Alveolar hemorrhage associated with physical exertion, known as exercise-induced pulmonary hemorrhage (EIPH), is a rare condition linked to strenuous exertion. This can be an unusual form of respiratory and occupational illness. We present the case of a healthy firefighter who developed fatal pulmonary hemorrhage after participating in a strenuous physical training exercise regimen. This case represents a severe presentation of EIPH, which results from the disruption of the pulmonary blood-gas barrier as a result of strenuous exertion. Clinicians caring for those in vocations and recreation involving extremely vigorous exercise should be aware that such activities can cause EIPH.

Background

We present a case of a previously healthy 43-year-old firefighter who developed acute, fatal diffuse alveolar hemorrhage in the course of on-the-job cardiovascular physical training. Alveolar hemorrhage associated with physical exertion, known as exercise-induced pulmonary hemorrhage (EIPH), is a rare but well-documented event linked to athletic pursuits and other forms of exertion.

Case presentation

At the time of the incident, the 43-year-old firefighter was in excellent physical condition and without chronic health conditions. On the day in question, he was running as part of his regular physical training regimen. Witnesses reported that he appeared fatigued and breathless. A colleague trained in emergency medical services (EMS) witnessed the firefighter's collapse near his fire station. The firehouse crew activated outside EMS services. On initial assessment, paramedics noted intact pulses and shallow breathing. Initial oxygen saturation by pulse oximetry was 66% on room air; blood pressure was unmeasurable. Glucose was within normal range by a point-of-care test strip. During transport to a hospital facility, the paramedics performed bag-valve-mask ventilation, noting resistance to the delivery of inhaled breaths.

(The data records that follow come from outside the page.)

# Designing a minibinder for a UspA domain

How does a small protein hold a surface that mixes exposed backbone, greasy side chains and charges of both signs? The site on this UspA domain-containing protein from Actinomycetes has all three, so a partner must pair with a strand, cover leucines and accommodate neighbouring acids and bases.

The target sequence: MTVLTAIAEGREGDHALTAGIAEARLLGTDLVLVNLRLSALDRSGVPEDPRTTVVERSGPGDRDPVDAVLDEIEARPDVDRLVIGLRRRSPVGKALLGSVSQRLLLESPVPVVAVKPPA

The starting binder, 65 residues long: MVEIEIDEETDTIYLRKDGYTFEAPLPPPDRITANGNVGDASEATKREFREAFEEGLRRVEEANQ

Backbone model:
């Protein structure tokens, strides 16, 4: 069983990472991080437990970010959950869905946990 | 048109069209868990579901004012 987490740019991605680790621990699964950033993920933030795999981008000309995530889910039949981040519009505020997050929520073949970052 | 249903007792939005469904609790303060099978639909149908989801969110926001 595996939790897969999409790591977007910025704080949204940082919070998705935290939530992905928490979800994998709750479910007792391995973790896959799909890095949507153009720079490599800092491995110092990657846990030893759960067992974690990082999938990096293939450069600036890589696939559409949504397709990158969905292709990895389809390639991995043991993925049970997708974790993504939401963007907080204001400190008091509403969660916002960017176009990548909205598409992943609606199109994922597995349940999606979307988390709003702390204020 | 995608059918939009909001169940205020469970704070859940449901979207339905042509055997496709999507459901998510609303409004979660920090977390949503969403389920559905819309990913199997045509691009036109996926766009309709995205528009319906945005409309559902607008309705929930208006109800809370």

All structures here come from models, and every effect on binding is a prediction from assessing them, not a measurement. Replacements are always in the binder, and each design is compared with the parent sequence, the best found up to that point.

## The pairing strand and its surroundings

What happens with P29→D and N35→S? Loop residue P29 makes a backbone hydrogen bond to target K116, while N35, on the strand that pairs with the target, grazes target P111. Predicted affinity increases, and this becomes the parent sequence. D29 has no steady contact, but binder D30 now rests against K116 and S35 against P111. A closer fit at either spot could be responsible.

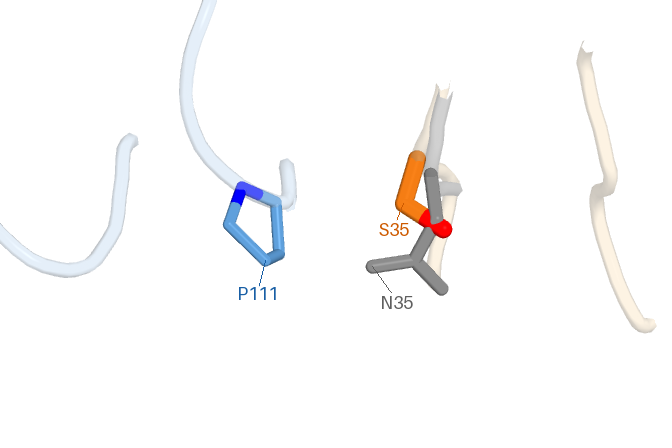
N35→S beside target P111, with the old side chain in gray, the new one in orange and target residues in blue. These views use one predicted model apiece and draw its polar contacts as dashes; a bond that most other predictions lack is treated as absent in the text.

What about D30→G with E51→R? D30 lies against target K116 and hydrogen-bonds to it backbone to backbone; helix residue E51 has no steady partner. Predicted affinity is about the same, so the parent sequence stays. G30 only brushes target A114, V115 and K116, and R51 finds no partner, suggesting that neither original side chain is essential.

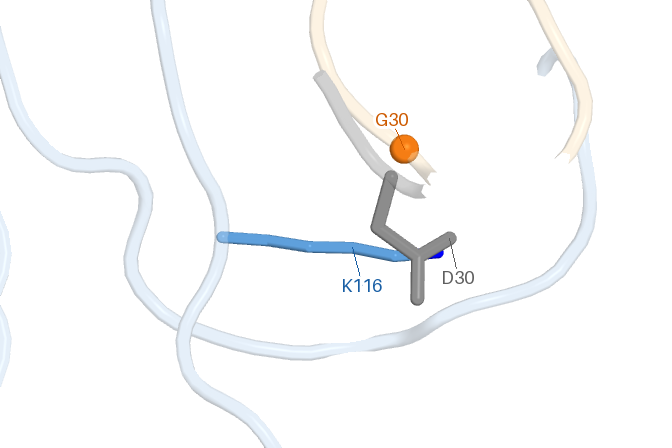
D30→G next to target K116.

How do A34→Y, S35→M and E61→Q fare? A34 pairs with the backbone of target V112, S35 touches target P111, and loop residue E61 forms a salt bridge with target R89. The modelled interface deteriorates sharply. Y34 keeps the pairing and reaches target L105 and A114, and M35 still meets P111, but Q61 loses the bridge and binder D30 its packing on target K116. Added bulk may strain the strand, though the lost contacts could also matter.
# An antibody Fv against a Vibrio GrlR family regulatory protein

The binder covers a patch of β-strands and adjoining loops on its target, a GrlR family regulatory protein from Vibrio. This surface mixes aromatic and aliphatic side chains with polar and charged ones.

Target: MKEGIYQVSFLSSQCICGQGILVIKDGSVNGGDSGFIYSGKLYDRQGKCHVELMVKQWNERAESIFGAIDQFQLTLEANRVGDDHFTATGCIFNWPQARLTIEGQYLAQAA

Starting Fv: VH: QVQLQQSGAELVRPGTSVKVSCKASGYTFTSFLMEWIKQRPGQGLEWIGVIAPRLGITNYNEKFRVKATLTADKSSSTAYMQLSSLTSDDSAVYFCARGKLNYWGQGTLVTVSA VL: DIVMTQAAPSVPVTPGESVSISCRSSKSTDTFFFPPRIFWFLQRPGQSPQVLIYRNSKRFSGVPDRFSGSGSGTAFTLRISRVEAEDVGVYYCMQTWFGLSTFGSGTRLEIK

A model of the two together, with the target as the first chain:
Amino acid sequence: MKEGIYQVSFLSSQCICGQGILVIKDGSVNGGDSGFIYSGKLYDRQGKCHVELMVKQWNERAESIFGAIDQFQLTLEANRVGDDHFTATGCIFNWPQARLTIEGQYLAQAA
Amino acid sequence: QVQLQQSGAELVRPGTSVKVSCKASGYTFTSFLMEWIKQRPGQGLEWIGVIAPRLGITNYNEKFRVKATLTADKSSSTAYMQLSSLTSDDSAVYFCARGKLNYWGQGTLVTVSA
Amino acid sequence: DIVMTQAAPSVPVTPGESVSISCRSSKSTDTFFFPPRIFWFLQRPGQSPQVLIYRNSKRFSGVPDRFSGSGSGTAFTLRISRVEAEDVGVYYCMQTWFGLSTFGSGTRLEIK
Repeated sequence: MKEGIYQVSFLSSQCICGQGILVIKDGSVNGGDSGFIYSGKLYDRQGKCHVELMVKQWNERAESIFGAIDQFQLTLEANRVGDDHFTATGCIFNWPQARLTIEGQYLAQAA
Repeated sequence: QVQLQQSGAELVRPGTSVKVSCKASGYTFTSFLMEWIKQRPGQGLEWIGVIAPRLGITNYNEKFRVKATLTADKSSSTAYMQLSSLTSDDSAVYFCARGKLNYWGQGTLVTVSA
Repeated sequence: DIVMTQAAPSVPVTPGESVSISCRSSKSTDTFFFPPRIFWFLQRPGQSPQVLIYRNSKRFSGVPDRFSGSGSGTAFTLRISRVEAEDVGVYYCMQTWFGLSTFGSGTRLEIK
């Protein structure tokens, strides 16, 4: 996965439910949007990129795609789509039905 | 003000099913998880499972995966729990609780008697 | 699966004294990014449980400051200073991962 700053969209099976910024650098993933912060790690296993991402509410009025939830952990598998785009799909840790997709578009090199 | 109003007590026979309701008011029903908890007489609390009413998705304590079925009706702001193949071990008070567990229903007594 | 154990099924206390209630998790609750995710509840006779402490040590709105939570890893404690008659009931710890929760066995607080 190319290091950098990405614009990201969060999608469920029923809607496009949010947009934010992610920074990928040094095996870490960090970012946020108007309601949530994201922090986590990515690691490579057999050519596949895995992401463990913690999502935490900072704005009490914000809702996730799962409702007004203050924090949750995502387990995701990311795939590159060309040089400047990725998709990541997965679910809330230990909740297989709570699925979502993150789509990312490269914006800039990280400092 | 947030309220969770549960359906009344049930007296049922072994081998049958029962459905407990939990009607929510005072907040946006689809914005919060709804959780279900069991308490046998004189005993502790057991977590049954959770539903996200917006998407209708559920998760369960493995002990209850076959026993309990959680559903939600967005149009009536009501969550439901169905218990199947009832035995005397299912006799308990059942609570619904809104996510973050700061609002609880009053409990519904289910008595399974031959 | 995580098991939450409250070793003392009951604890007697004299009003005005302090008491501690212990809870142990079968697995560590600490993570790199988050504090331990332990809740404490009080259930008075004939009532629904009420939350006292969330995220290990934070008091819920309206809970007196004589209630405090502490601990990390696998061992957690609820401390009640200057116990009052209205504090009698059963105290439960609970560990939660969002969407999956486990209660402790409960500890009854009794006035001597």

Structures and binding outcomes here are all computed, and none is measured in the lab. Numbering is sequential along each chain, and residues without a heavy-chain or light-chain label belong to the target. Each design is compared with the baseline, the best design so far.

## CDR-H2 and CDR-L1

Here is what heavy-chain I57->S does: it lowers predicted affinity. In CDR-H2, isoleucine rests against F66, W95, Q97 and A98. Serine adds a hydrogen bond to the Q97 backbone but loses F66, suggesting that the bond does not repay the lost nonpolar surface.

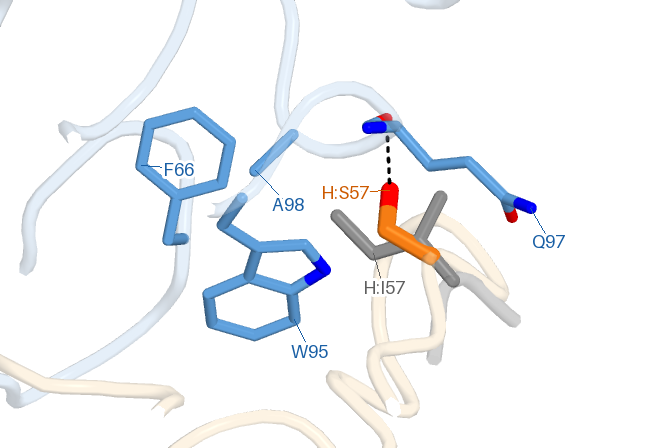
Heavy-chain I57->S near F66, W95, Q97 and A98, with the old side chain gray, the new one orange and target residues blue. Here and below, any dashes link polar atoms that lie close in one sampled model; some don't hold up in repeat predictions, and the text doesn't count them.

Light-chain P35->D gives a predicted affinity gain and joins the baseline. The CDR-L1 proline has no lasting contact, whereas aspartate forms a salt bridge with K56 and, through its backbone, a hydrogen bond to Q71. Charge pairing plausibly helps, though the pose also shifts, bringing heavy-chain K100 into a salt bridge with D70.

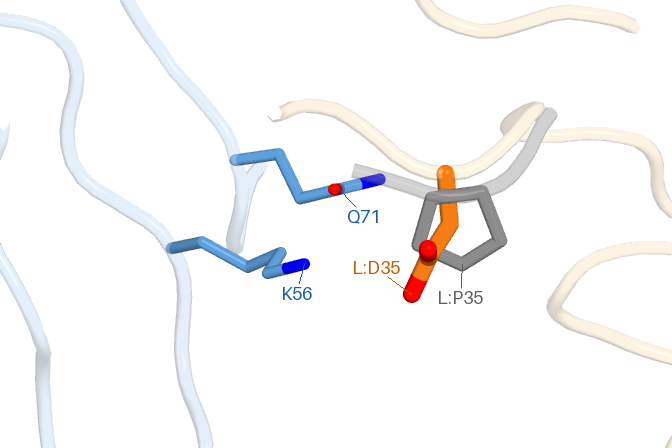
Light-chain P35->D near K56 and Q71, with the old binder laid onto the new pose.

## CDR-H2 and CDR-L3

When the firefighter arrived at the hospital emergency department, he was found to be pulseless with an initial electrical rhythm of asystole. Cardiopulmonary resuscitation was initiated. Following intubation, gross quantities of bloody secretions in the endotracheal tube were observed, and, during continued resuscitation efforts, the secretions became progressively bloodier. Cardiac ultrasound demonstrated a lack of cardiac activity despite prolonged attempted resuscitation. Further resuscitative efforts were discontinued. Laboratory data demonstrated a coagulation profile, platelet, and troponin levels within the normal reference range and a negative COVID-19 polymerase chain reaction (PCR) test.

On autopsy, the lungs exuded large amounts of pinkish frothy fluid, and the tracheobronchial tree contained bloody, watery fluid. The tracheobronchial mucosa was erythematous. The pulmonary vasculature did not demonstrate gross thrombi or emboli. Cardiac examination showed a mildly dilated right atrium and ventricle, but no fibrosis or necrosis were present. The coronary arteries were normal for age, and no other cerebrovascular abnormalities were found. Microscopic examination of the lungs revealed marked congestion with many alveoli containing blood (Fig. 1). No hallmarks of inflammatory capillaritis (as those seen in systemic lupus erythematosus or anti-glomerular basement membrane syndrome) were noted on pathology. Postmortem toxicology results were negative. The autopsy diagnosis was EIPH.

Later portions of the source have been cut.